Using the listing below, work out how many lines contain the word "contacts", and respond with that number alone.
(Records supplied)
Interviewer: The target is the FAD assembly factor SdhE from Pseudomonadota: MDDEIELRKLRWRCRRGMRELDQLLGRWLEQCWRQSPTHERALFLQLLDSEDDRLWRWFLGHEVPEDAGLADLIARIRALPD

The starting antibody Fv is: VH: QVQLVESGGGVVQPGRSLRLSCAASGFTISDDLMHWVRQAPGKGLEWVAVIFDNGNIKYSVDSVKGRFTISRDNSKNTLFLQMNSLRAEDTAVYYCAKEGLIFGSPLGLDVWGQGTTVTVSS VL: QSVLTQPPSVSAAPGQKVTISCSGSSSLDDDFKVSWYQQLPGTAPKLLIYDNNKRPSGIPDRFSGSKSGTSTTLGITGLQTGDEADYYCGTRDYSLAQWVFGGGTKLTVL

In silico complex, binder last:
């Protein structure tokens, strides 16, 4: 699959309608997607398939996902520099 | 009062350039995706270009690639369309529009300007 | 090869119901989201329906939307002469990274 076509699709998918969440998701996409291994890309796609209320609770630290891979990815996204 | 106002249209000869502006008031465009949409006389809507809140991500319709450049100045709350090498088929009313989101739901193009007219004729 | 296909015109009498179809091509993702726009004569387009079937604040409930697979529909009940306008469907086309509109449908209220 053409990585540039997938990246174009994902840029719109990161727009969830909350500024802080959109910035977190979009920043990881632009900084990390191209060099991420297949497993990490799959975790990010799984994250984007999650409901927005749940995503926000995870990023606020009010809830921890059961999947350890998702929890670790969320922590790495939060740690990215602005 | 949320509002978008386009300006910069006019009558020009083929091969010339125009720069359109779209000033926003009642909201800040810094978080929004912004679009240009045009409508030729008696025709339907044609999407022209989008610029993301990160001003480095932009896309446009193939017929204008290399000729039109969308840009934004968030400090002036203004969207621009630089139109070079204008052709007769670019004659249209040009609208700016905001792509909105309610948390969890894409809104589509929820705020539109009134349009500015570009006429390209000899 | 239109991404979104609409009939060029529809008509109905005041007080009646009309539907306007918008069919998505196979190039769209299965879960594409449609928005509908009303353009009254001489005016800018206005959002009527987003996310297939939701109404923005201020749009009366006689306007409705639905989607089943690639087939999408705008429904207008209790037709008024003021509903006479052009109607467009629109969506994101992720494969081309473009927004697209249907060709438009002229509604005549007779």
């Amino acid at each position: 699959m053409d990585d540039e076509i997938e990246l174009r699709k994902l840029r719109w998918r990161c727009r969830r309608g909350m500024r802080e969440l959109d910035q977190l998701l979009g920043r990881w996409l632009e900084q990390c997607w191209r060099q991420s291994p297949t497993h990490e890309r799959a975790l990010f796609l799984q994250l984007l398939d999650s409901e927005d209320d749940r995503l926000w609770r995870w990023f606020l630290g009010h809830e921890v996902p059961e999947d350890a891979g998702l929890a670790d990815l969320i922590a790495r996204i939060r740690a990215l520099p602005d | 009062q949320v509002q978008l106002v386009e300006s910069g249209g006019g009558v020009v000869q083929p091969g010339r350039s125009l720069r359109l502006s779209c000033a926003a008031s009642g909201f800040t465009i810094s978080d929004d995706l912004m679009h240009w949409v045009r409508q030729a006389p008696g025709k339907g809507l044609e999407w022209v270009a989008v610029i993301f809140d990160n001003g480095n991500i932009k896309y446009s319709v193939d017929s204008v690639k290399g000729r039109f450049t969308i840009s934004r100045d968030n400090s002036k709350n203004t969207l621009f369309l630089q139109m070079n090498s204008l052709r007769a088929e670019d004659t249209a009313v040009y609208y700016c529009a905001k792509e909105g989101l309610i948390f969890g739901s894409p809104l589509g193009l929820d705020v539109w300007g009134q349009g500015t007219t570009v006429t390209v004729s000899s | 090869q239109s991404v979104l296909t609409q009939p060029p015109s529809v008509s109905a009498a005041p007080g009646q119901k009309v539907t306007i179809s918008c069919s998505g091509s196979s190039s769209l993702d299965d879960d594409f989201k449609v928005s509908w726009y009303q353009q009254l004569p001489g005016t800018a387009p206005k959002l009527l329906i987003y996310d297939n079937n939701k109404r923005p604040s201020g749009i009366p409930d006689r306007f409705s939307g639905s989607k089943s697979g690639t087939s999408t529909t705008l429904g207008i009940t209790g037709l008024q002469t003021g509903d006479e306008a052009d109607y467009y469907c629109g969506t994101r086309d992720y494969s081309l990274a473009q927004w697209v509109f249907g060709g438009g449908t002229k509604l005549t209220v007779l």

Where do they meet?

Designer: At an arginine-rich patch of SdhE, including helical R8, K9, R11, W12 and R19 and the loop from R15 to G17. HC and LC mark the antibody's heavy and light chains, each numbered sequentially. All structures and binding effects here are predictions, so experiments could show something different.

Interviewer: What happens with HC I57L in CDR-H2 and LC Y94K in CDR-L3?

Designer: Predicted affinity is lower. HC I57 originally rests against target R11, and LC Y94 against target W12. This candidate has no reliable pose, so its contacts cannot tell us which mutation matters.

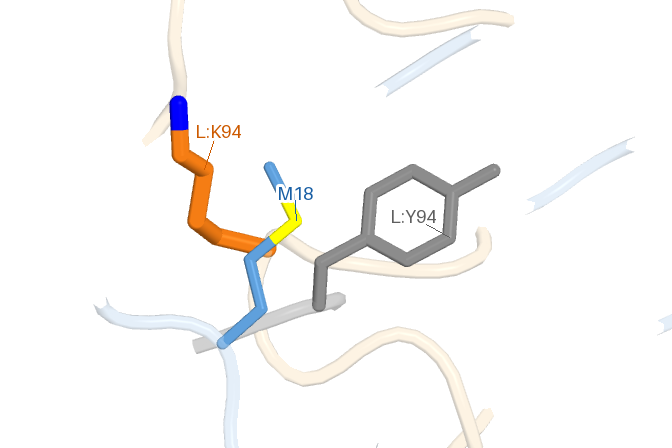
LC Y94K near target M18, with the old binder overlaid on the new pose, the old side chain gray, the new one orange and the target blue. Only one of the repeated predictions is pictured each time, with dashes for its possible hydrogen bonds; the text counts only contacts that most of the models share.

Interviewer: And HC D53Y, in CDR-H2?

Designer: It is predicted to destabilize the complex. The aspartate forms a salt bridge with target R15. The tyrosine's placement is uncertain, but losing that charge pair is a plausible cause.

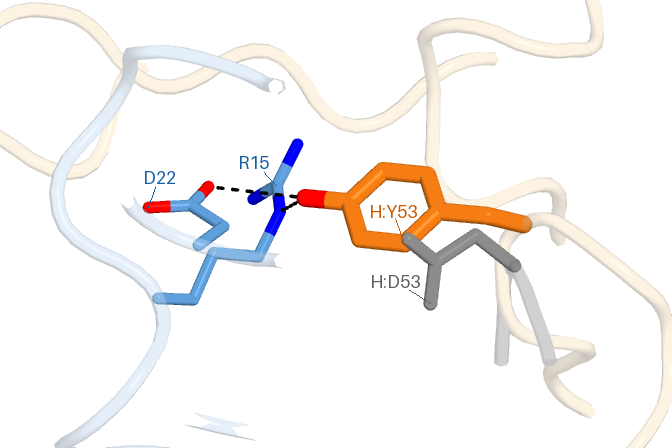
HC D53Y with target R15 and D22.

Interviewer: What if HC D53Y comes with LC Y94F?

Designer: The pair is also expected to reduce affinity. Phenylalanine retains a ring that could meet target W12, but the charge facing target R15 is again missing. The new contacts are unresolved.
(End Records supplied)
Solution below. 3